→ WHAT THE TASK ASKS
Write the listing below out again word for word, without a single picture.

### SOURCE MATERIAL

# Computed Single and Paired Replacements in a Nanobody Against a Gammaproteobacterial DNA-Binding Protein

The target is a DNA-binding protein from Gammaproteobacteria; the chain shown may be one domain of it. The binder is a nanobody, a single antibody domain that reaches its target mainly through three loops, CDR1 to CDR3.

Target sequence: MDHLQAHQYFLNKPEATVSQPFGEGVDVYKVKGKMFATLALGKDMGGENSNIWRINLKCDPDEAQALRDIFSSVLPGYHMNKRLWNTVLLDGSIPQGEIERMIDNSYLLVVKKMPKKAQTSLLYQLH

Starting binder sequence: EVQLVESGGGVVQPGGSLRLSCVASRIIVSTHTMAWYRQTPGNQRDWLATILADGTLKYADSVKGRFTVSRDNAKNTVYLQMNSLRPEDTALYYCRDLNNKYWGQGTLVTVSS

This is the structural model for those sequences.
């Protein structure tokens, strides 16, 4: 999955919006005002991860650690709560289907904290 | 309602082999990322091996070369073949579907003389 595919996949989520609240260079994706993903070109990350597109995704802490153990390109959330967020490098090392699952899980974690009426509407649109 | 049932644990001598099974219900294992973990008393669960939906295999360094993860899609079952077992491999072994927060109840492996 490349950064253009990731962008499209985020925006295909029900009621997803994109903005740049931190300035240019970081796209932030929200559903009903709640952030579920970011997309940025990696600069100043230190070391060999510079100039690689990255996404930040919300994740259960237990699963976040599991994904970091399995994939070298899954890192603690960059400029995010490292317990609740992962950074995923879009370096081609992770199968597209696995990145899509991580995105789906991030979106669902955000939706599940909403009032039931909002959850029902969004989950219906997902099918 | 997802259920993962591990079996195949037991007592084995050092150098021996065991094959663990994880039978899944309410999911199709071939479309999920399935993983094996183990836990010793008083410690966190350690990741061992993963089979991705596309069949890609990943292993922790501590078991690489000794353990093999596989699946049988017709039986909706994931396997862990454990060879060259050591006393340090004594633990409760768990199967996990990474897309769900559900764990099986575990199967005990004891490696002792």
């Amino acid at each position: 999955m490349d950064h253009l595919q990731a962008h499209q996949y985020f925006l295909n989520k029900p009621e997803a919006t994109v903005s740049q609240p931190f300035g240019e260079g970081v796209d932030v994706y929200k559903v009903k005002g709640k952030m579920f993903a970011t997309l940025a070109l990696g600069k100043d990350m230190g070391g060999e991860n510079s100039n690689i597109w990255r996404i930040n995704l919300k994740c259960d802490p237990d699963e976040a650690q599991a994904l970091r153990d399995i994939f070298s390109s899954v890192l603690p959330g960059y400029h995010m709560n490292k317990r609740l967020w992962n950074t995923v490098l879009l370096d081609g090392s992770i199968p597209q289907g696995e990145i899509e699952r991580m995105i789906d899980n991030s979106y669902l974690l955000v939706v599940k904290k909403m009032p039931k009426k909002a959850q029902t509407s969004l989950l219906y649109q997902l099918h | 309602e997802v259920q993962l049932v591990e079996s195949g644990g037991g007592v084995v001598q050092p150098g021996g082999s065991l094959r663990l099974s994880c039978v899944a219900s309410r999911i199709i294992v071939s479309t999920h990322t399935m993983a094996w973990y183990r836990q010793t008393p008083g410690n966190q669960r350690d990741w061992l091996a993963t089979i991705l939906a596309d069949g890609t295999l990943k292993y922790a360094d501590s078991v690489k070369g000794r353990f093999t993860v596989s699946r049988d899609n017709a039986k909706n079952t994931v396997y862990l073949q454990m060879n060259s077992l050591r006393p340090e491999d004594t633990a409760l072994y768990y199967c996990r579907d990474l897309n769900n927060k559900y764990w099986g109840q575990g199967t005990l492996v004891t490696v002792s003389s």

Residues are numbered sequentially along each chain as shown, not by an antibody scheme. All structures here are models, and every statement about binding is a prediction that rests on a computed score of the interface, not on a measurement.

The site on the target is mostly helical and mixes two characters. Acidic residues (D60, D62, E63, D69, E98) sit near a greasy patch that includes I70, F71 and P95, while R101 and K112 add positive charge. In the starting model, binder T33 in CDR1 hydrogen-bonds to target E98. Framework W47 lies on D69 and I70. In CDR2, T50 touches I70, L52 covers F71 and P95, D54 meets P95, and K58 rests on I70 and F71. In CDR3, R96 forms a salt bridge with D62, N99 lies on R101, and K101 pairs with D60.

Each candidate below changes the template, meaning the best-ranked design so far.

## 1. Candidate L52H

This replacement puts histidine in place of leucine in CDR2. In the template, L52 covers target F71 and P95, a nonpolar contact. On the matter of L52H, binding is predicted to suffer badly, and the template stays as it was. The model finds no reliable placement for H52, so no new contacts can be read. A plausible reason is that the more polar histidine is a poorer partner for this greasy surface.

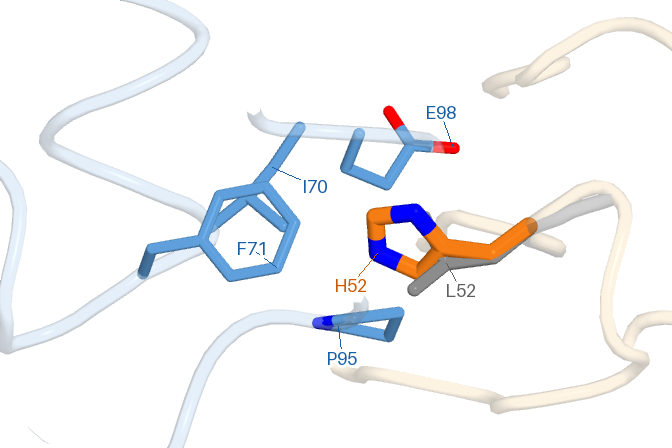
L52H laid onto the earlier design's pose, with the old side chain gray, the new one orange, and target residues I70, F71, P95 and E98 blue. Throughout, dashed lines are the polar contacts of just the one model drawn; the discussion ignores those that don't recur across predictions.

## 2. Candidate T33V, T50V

######

→ RESULT OF THE TASK
# Computed Single and Paired Replacements in a Nanobody Against a Gammaproteobacterial DNA-Binding Protein

The target is a DNA-binding protein from Gammaproteobacteria; the chain shown may be one domain of it. The binder is a nanobody, a single antibody domain that reaches its target mainly through three loops, CDR1 to CDR3.

Target sequence: MDHLQAHQYFLNKPEATVSQPFGEGVDVYKVKGKMFATLALGKDMGGENSNIWRINLKCDPDEAQALRDIFSSVLPGYHMNKRLWNTVLLDGSIPQGEIERMIDNSYLLVVKKMPKKAQTSLLYQLH

Starting binder sequence: EVQLVESGGGVVQPGGSLRLSCVASRIIVSTHTMAWYRQTPGNQRDWLATILADGTLKYADSVKGRFTVSRDNAKNTVYLQMNSLRPEDTALYYCRDLNNKYWGQGTLVTVSS

This is the structural model for those sequences.
């Protein structure tokens, strides 16, 4: 999955919006005002991860650690709560289907904290 | 309602082999990322091996070369073949579907003389 595919996949989520609240260079994706993903070109990350597109995704802490153990390109959330967020490098090392699952899980974690009426509407649109 | 049932644990001598099974219900294992973990008393669960939906295999360094993860899609079952077992491999072994927060109840492996 490349950064253009990731962008499209985020925006295909029900009621997803994109903005740049931190300035240019970081796209932030929200559903009903709640952030579920970011997309940025990696600069100043230190070391060999510079100039690689990255996404930040919300994740259960237990699963976040599991994904970091399995994939070298899954890192603690960059400029995010490292317990609740992962950074995923879009370096081609992770199968597209696995990145899509991580995105789906991030979106669902955000939706599940909403009032039931909002959850029902969004989950219906997902099918 | 997802259920993962591990079996195949037991007592084995050092150098021996065991094959663990994880039978899944309410999911199709071939479309999920399935993983094996183990836990010793008083410690966190350690990741061992993963089979991705596309069949890609990943292993922790501590078991690489000794353990093999596989699946049988017709039986909706994931396997862990454990060879060259050591006393340090004594633990409760768990199967996990990474897309769900559900764990099986575990199967005990004891490696002792």
């Amino acid at each position: 999955m490349d950064h253009l595919q990731a962008h499209q996949y985020f925006l295909n989520k029900p009621e997803a919006t994109v903005s740049q609240p931190f300035g240019e260079g970081v796209d932030v994706y929200k559903v009903k005002g709640k952030m579920f993903a970011t997309l940025a070109l990696g600069k100043d990350m230190g070391g060999e991860n510079s100039n690689i597109w990255r996404i930040n995704l919300k994740c259960d802490p237990d699963e976040a650690q599991a994904l970091r153990d399995i994939f070298s390109s899954v890192l603690p959330g960059y400029h995010m709560n490292k317990r609740l967020w992962n950074t995923v490098l879009l370096d081609g090392s992770i199968p597209q289907g696995e990145i899509e699952r991580m995105i789906d899980n991030s979106y669902l974690l955000v939706v599940k904290k909403m009032p039931k009426k909002a959850q029902t509407s969004l989950l219906y649109q997902l099918h | 309602e997802v259920q993962l049932v591990e079996s195949g644990g037991g007592v084995v001598q050092p150098g021996g082999s065991l094959r663990l099974s994880c039978v899944a219900s309410r999911i199709i294992v071939s479309t999920h990322t399935m993983a094996w973990y183990r836990q010793t008393p008083g410690n966190q669960r350690d990741w061992l091996a993963t089979i991705l939906a596309d069949g890609t295999l990943k292993y922790a360094d501590s078991v690489k070369g000794r353990f093999t993860v596989s699946r049988d899609n017709a039986k909706n079952t994931v396997y862990l073949q454990m060879n060259s077992l050591r006393p340090e491999d004594t633990a409760l072994y768990y199967c996990r579907d990474l897309n769900n927060k559900y764990w099986g109840q575990g199967t005990l492996v004891t490696v002792s003389s």

Residues are numbered sequentially along each chain as shown, not by an antibody scheme. All structures here are models, and every statement about binding is a prediction that rests on a computed score of the interface, not on a measurement.

The site on the target is mostly helical and mixes two characters. Acidic residues (D60, D62, E63, D69, E98) sit near a greasy patch that includes I70, F71 and P95, while R101 and K112 add positive charge. In the starting model, binder T33 in CDR1 hydrogen-bonds to target E98. Framework W47 lies on D69 and I70. In CDR2, T50 touches I70, L52 covers F71 and P95, D54 meets P95, and K58 rests on I70 and F71. In CDR3, R96 forms a salt bridge with D62, N99 lies on R101, and K101 pairs with D60.

Each candidate below changes the template, meaning the best-ranked design so far.

## 1. Candidate L52H

This replacement puts histidine in place of leucine in CDR2. In the template, L52 covers target F71 and P95, a nonpolar contact. On the matter of L52H, binding is predicted to suffer badly, and the template stays as it was. The model finds no reliable placement for H52, so no new contacts can be read. A plausible reason is that the more polar histidine is a poorer partner for this greasy surface.

L52H laid onto the earlier design's pose, with the old side chain gray, the new one orange, and target residues I70, F71, P95 and E98 blue. Throughout, dashed lines are the polar contacts of just the one model drawn; the discussion ignores those that don't recur across predictions.

## 2. Candidate T33V, T50V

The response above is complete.